I love food for myself because it does not talk back to me and it provides some immediate comfort. See it is tough to talk to my husband about it because he is just as crazy as I am. He has no answers or suggestions. We rely on the expects, but they really do not understand unless they are here feeding her. As soon as you think you have a victory with something new, as soon as you think you found that one thing that will work, she changes, she no longer likes it, she won't use that. She has changed her mind that she does not like that technique anymore...no warning, no indication, you are left to find another way to feed her. The professionals have great suggestions, but she is just her own monster because of her very unique anatomy. It has been a struggle for all involved, I think. But we admire our team, they continue to work with us and give us suggestions!
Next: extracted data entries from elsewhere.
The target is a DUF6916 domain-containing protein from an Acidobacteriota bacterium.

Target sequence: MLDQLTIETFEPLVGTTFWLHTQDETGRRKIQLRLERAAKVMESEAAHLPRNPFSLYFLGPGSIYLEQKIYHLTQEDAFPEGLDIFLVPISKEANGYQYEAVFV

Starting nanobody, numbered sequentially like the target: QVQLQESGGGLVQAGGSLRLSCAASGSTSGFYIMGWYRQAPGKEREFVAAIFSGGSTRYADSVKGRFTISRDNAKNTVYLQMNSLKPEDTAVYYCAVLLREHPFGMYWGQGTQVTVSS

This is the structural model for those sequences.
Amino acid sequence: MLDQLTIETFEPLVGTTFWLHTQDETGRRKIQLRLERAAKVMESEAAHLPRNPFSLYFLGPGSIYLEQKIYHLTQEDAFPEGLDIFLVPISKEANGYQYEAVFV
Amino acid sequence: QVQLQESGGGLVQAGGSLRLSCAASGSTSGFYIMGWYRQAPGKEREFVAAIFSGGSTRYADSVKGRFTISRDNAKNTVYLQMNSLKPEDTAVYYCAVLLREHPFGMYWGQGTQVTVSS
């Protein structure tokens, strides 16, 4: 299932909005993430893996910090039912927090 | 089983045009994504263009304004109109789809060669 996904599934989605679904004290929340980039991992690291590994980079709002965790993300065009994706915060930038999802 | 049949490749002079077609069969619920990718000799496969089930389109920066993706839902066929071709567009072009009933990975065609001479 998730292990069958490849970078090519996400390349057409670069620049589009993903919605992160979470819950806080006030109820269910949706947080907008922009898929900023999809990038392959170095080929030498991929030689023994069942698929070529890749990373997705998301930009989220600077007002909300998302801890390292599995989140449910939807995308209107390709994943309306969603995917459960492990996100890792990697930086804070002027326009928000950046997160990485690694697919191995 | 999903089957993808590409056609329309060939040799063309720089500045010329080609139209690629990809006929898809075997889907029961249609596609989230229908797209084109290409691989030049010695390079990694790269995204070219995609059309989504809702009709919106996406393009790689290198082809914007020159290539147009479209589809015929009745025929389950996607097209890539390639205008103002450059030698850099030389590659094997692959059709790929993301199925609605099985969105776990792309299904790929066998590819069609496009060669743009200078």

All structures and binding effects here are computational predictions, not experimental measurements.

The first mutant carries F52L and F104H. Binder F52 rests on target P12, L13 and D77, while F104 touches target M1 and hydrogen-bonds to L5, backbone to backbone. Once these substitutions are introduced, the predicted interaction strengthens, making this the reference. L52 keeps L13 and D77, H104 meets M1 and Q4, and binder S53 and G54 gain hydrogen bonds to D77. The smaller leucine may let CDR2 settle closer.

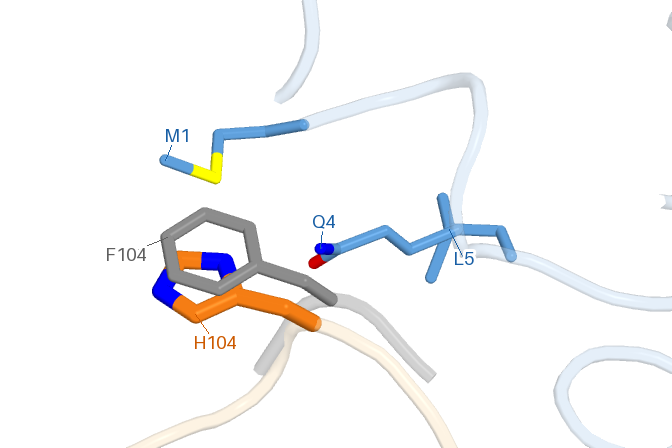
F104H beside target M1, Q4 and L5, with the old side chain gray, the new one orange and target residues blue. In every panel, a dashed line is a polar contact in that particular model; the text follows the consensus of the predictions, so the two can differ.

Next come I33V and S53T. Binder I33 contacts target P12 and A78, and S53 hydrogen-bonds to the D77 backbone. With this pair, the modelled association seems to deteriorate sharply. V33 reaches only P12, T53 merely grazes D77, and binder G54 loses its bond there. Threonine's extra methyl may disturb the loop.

So the cycle goes on and on. Yes, I am super thankful that she is where she is at. I understand this is a process and a journey, that we may battle this the rest of our lives. At this point, I feel completely defeated. I feel exhausted and angry. I don't understand the plans and why we must endure this. But I know there is a plan, I know God is holding us; He has shown us small victories here and there.
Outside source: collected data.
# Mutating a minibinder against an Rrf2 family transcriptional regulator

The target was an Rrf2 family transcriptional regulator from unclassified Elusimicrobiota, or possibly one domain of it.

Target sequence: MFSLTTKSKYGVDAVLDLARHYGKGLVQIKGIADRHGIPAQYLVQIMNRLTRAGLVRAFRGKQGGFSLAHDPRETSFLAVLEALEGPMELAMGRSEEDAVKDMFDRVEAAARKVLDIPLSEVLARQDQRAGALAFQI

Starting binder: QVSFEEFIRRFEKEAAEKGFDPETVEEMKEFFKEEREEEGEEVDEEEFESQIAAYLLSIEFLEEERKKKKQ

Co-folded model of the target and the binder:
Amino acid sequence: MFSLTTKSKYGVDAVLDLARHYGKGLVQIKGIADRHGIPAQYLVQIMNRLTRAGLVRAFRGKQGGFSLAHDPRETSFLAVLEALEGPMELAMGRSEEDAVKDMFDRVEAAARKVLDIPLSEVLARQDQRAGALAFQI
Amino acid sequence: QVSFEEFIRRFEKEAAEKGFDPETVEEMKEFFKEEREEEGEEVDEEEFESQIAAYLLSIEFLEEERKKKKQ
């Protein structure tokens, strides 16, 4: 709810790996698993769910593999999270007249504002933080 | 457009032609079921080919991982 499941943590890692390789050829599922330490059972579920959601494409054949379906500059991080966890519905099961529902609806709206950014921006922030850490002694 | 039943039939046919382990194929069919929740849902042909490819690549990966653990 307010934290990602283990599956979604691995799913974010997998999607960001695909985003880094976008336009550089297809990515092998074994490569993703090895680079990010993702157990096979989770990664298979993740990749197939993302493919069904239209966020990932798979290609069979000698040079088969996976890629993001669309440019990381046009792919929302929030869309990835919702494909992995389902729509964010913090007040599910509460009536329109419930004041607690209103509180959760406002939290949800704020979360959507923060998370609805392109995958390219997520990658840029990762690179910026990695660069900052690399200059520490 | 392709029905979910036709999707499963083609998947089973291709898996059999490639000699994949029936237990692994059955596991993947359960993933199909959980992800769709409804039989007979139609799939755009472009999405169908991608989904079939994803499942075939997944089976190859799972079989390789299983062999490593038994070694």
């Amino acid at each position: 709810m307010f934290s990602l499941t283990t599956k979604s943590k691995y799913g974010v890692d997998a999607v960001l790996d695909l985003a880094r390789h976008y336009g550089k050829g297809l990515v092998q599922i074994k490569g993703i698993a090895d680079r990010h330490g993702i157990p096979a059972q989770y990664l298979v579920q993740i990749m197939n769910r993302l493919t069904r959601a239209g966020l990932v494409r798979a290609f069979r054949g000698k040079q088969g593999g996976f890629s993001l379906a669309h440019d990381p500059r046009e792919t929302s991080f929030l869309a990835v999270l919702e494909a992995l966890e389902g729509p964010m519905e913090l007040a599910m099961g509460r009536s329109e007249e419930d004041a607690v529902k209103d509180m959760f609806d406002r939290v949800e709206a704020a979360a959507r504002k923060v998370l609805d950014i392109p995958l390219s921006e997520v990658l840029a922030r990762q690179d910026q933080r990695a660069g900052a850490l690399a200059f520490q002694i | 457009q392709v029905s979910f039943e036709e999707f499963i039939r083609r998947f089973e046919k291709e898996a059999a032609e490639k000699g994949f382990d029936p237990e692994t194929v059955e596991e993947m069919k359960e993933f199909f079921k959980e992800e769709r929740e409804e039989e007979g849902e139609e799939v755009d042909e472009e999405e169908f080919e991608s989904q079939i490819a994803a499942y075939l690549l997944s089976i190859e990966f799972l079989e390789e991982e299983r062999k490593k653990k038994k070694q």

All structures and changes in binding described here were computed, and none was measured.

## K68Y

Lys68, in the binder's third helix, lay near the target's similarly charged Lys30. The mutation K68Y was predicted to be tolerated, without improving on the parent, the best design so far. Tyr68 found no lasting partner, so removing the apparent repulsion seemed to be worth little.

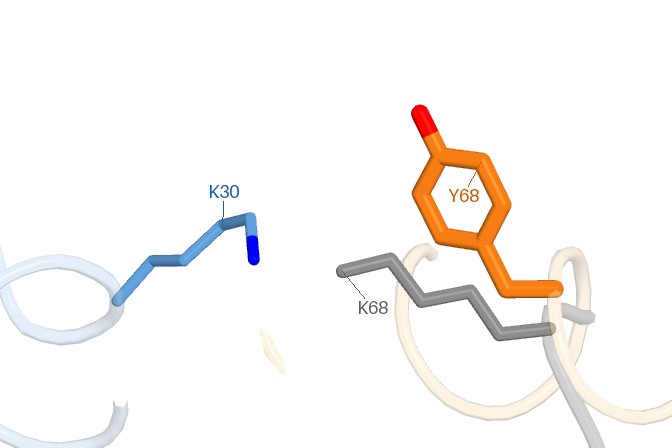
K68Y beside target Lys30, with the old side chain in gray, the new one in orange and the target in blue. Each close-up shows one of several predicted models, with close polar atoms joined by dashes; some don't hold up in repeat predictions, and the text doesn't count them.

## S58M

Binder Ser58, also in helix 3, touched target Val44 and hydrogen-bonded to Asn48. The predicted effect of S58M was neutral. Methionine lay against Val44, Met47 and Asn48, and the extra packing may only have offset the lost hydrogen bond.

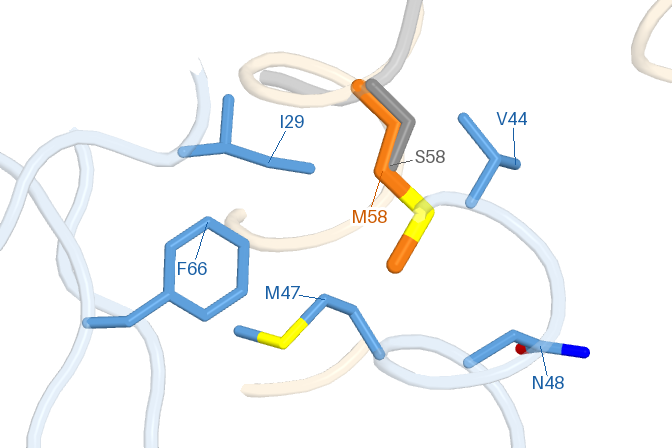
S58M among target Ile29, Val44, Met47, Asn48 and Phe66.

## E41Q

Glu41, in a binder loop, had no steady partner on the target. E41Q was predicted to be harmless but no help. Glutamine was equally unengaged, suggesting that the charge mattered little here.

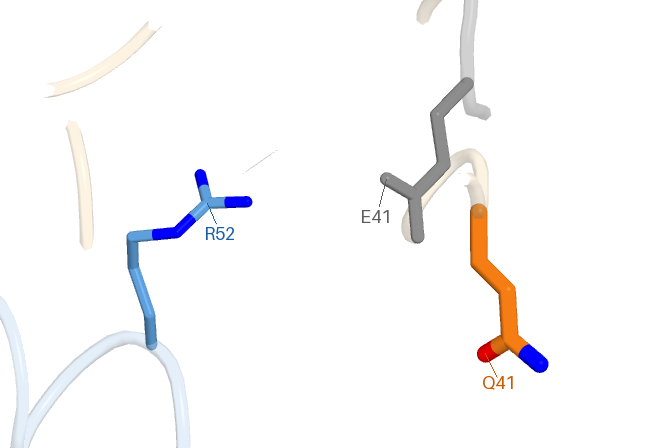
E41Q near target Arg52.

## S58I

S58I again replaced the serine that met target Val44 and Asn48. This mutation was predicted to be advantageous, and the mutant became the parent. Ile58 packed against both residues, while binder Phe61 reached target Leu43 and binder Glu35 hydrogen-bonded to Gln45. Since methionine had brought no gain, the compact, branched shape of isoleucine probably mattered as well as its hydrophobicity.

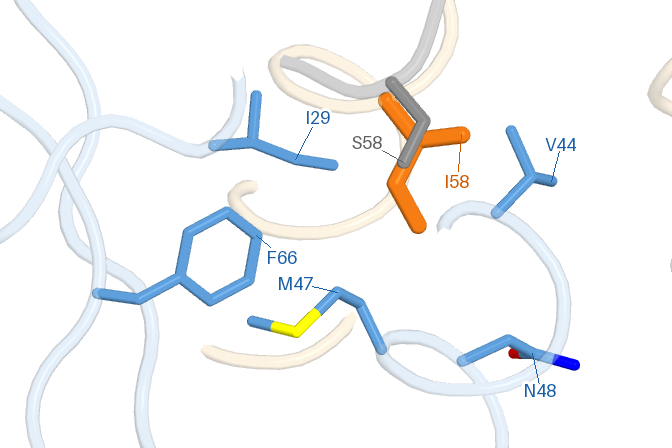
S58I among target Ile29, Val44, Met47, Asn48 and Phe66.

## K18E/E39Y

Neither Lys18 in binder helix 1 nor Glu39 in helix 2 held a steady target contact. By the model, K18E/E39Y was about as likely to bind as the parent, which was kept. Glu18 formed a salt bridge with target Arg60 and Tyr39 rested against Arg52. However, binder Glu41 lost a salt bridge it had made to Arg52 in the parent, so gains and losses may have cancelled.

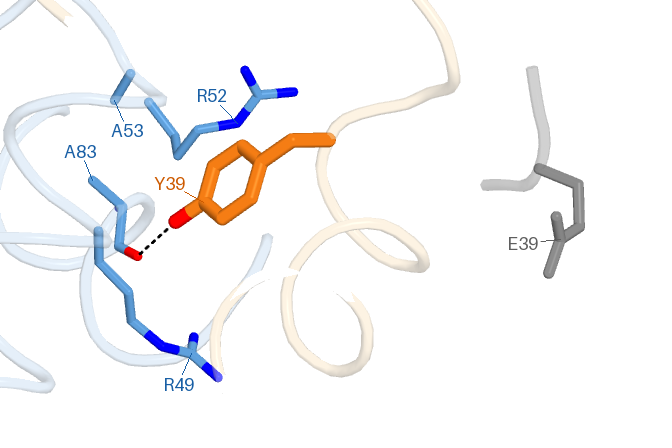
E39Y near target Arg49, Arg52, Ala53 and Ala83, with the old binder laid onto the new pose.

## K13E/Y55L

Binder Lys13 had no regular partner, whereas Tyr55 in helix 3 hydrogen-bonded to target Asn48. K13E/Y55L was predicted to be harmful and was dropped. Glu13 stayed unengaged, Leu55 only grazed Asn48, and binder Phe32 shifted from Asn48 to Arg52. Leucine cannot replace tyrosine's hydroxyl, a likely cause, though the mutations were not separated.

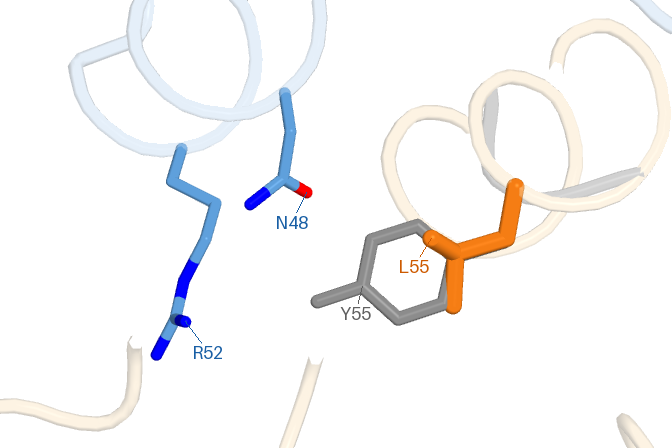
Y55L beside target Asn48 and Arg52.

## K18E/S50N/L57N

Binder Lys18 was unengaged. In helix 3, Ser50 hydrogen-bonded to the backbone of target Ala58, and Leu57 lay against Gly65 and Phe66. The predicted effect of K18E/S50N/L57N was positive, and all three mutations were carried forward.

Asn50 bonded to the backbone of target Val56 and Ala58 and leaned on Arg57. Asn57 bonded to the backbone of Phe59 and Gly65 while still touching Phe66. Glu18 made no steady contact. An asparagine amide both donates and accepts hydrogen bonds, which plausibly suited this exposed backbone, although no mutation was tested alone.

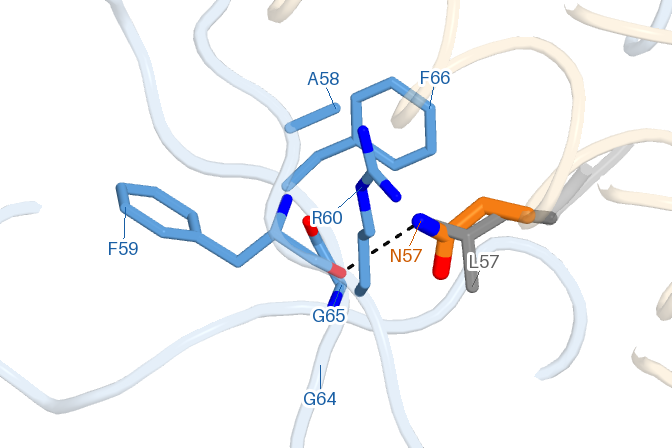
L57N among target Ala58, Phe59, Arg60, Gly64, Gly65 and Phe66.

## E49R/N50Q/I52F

I guess this struggle would be much like a disability that you cannot see, a chronic illness that does not present itself all of the time. It is a struggle, like any other, that you constantly deal with. It is a problem where there is not a fix. It is something you must continue to battle and fight. You give it your all and trust that God will carry you the rest of the way.
Sigh.....it is time to feed her once again. What should I feed her? What flavor will she like? What games will we have to play? Will this meal be a success?
And yet, I continue to battle this vicious cycle because she is worth it, because she is my secret that keeps me going. She pushes me to the end, but in the end, she is the secret that makes me go. She is nothing short of a miracle and I don't forget that.